[Stored data]:
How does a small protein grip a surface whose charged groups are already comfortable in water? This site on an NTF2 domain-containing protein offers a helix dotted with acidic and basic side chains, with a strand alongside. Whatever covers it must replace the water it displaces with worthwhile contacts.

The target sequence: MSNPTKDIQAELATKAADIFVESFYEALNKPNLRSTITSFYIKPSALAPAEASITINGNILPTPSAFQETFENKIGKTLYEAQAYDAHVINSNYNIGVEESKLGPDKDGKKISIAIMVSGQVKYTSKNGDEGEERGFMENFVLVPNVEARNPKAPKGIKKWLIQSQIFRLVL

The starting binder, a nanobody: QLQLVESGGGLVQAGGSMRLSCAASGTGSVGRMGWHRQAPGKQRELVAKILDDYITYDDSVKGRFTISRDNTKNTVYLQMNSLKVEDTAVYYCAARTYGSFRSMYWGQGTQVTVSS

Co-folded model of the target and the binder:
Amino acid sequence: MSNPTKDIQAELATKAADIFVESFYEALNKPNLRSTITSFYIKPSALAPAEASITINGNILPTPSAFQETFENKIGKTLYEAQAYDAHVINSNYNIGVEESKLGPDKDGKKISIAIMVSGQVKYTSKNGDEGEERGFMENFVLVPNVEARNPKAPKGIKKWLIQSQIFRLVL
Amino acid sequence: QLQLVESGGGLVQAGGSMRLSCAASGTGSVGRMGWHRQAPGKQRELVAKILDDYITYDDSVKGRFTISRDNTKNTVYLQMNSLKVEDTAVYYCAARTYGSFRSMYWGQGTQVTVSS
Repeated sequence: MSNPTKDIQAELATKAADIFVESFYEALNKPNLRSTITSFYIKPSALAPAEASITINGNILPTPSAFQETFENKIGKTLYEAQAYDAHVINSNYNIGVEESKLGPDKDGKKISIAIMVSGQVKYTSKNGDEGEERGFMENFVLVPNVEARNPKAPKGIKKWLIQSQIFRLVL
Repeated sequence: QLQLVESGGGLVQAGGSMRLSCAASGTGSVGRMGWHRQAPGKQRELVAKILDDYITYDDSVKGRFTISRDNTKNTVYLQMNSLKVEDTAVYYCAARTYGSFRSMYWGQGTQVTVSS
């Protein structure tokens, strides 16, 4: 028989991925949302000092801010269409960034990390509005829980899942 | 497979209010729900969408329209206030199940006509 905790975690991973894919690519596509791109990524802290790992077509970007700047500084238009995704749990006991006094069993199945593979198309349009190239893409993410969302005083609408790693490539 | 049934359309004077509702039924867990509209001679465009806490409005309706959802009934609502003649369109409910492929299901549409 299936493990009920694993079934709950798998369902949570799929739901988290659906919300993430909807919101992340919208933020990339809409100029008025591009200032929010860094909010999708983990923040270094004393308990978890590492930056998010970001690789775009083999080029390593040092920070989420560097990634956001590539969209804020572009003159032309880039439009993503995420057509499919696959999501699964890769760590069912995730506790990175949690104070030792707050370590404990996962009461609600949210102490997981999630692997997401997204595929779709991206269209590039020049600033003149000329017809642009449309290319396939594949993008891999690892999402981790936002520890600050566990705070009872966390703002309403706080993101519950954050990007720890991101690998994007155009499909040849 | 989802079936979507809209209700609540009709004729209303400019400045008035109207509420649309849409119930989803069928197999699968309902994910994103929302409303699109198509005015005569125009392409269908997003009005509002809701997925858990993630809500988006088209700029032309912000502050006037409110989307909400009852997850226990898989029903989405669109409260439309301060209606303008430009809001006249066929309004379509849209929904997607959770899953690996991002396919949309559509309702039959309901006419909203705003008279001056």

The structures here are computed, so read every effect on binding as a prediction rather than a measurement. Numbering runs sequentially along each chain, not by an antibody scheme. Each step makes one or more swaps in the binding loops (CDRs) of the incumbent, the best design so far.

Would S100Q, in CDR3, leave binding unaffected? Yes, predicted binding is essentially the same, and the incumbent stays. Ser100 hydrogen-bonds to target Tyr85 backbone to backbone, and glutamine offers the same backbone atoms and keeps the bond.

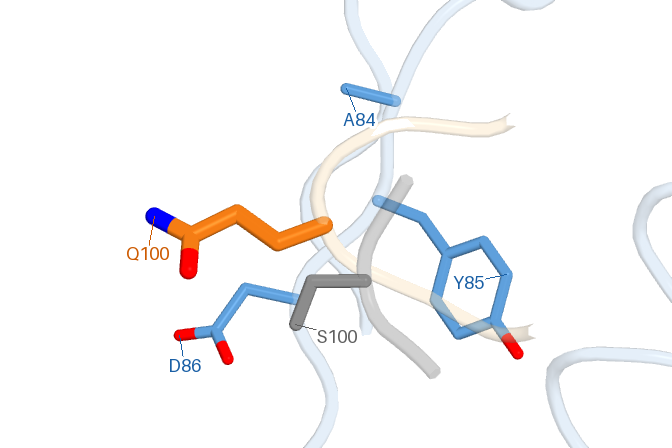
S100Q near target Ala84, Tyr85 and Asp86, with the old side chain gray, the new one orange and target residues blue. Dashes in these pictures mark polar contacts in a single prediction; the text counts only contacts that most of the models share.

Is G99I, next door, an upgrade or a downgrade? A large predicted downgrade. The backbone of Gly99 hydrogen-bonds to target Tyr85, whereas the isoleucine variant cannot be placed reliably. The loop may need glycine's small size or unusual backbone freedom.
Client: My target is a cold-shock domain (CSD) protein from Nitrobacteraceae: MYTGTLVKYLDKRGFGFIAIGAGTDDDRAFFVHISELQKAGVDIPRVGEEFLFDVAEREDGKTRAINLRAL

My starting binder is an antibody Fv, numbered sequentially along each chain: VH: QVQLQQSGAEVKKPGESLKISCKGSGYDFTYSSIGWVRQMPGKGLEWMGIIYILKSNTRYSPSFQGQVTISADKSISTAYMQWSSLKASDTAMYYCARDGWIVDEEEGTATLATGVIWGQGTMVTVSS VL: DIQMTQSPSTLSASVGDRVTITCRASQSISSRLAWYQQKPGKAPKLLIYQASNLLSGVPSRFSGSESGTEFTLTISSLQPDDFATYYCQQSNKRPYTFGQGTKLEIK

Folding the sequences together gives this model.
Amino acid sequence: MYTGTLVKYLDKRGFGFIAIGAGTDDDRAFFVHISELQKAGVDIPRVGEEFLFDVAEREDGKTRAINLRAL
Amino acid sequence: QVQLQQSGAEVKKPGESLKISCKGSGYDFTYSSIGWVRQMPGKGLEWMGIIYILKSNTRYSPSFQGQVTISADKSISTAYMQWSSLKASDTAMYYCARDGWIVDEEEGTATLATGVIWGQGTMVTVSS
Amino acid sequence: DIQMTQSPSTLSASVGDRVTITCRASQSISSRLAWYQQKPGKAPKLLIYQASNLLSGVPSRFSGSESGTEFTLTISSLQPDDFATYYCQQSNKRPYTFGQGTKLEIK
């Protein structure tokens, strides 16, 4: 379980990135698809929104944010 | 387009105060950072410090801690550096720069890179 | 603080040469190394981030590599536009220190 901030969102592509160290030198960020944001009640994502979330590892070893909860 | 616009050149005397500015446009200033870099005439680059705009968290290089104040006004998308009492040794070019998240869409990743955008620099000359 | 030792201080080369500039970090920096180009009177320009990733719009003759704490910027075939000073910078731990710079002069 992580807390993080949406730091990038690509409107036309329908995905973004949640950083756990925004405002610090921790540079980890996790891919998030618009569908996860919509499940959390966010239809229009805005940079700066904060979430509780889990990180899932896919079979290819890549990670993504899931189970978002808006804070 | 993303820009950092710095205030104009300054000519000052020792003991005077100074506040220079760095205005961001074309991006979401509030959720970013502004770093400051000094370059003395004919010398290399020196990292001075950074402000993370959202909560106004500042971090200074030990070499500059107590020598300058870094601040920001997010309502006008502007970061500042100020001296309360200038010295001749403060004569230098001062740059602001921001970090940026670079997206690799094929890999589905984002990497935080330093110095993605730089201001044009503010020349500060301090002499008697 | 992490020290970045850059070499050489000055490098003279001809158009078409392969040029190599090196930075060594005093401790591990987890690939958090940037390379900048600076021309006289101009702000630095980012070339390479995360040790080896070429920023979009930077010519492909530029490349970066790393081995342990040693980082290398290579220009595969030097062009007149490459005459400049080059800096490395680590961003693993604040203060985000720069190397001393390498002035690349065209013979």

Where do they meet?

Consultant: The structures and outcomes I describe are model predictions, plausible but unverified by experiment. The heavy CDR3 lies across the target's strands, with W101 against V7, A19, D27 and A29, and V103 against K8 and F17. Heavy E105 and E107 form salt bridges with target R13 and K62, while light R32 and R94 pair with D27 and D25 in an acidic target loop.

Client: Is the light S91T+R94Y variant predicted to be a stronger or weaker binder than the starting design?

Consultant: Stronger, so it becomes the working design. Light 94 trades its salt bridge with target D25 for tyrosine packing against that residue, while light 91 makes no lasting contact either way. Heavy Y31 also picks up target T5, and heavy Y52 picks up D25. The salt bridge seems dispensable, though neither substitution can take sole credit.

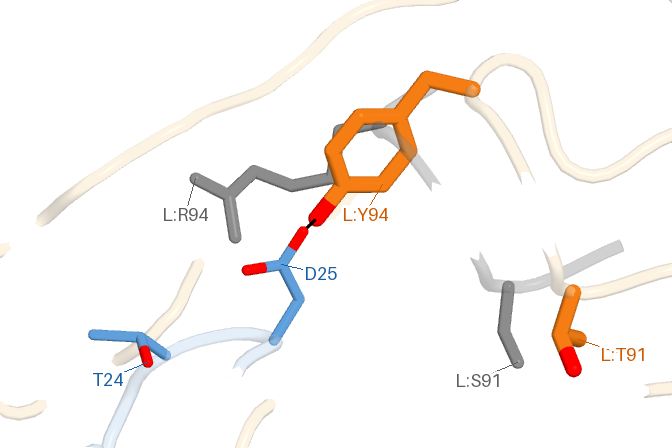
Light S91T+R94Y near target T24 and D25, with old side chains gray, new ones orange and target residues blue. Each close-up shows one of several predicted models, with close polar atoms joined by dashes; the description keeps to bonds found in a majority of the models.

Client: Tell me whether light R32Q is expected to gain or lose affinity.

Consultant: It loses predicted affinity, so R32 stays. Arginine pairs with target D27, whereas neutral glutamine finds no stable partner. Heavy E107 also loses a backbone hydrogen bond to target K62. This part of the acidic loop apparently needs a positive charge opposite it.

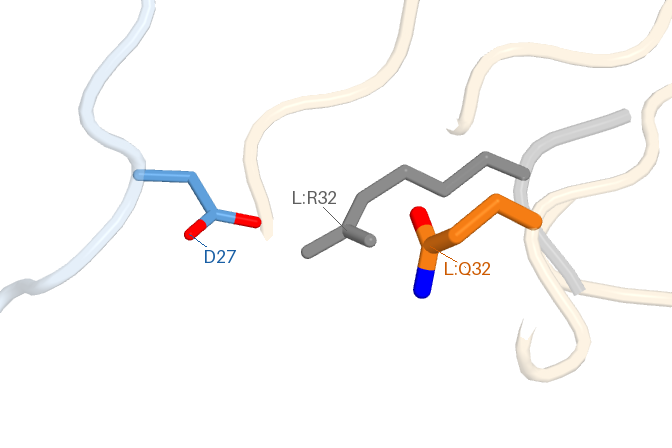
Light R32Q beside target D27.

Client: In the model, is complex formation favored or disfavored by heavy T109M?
---
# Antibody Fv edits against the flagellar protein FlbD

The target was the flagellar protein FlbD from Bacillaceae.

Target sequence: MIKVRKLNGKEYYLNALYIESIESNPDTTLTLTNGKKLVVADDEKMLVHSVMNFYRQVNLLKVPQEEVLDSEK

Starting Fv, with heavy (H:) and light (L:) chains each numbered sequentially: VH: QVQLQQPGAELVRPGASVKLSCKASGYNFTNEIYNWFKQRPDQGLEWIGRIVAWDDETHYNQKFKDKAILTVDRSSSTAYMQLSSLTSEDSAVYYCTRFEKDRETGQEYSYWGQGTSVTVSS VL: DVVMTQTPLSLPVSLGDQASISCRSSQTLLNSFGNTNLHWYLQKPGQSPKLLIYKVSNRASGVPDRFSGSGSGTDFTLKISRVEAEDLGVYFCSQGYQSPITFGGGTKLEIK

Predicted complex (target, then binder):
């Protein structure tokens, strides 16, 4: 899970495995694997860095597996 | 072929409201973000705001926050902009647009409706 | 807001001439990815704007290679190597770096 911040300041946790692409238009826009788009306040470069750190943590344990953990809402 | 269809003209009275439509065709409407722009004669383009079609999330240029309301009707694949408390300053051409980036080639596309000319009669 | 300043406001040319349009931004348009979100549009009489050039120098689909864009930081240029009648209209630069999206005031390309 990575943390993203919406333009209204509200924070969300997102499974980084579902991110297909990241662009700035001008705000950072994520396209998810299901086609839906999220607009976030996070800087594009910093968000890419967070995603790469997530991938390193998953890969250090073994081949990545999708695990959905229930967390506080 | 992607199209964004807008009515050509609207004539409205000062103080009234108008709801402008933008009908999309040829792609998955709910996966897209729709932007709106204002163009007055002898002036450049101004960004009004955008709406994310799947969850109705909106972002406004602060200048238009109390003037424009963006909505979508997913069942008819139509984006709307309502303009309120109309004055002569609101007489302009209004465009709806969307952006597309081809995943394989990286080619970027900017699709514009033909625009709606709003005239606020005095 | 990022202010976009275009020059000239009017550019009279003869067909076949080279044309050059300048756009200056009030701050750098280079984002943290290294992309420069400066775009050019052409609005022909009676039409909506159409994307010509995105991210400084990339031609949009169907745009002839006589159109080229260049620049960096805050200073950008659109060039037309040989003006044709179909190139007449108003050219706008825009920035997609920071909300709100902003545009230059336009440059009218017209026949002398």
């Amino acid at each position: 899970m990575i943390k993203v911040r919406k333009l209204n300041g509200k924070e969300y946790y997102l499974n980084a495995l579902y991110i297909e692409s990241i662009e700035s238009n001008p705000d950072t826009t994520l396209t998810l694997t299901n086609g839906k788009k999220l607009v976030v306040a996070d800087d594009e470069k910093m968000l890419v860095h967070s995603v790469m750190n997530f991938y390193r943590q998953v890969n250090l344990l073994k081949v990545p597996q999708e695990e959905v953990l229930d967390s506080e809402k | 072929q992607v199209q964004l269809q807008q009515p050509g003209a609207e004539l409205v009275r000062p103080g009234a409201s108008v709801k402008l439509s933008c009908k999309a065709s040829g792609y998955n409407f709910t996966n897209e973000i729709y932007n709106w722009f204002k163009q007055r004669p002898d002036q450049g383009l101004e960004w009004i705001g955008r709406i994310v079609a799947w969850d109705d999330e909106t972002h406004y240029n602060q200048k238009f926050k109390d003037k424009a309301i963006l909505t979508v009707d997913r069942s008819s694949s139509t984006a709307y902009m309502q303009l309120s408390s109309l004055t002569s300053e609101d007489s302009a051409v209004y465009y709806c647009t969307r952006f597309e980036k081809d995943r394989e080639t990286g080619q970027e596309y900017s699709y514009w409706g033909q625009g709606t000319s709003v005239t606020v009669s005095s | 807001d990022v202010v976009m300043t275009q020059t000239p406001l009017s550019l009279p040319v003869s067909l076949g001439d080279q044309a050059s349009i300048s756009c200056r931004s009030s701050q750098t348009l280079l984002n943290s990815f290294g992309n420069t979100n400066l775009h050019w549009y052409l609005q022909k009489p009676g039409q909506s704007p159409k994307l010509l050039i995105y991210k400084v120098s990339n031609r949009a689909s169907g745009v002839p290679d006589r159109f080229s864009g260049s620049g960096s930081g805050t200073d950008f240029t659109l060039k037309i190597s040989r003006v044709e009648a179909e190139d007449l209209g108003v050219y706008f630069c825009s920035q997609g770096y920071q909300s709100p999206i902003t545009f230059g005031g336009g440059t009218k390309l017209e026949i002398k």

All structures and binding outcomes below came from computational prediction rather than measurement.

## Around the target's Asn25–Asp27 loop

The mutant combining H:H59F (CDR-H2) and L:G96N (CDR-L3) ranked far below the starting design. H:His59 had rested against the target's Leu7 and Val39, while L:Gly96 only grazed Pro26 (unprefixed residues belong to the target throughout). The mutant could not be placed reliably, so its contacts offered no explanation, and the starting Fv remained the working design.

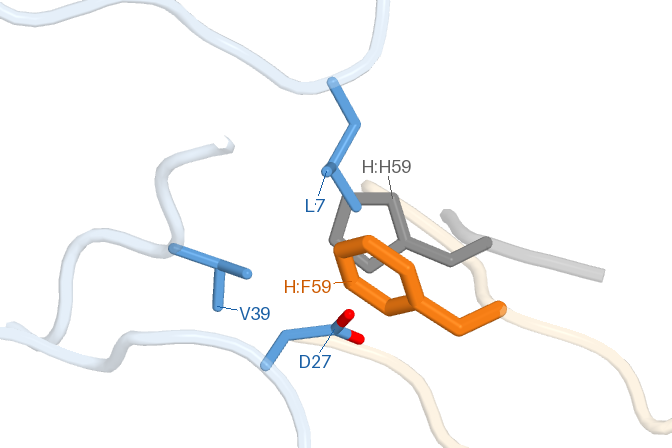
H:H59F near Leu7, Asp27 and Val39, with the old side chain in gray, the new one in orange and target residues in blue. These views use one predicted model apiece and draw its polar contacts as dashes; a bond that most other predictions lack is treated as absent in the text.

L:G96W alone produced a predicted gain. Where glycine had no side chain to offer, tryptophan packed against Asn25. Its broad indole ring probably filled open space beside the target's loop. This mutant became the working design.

[Task directions]:
From the records above, reproduce exactly the lines from the one with "Starting Fv, with" to the one with "Predicted complex (target, then", both included, and no others.

[Answer section]:
Starting Fv, with heavy (H:) and light (L:) chains each numbered sequentially: VH: QVQLQQPGAELVRPGASVKLSCKASGYNFTNEIYNWFKQRPDQGLEWIGRIVAWDDETHYNQKFKDKAILTVDRSSSTAYMQLSSLTSEDSAVYYCTRFEKDRETGQEYSYWGQGTSVTVSS VL: DVVMTQTPLSLPVSLGDQASISCRSSQTLLNSFGNTNLHWYLQKPGQSPKLLIYKVSNRASGVPDRFSGSGSGTDFTLKISRVEAEDLGVYFCSQGYQSPITFGGGTKLEIK

Predicted complex (target, then binder):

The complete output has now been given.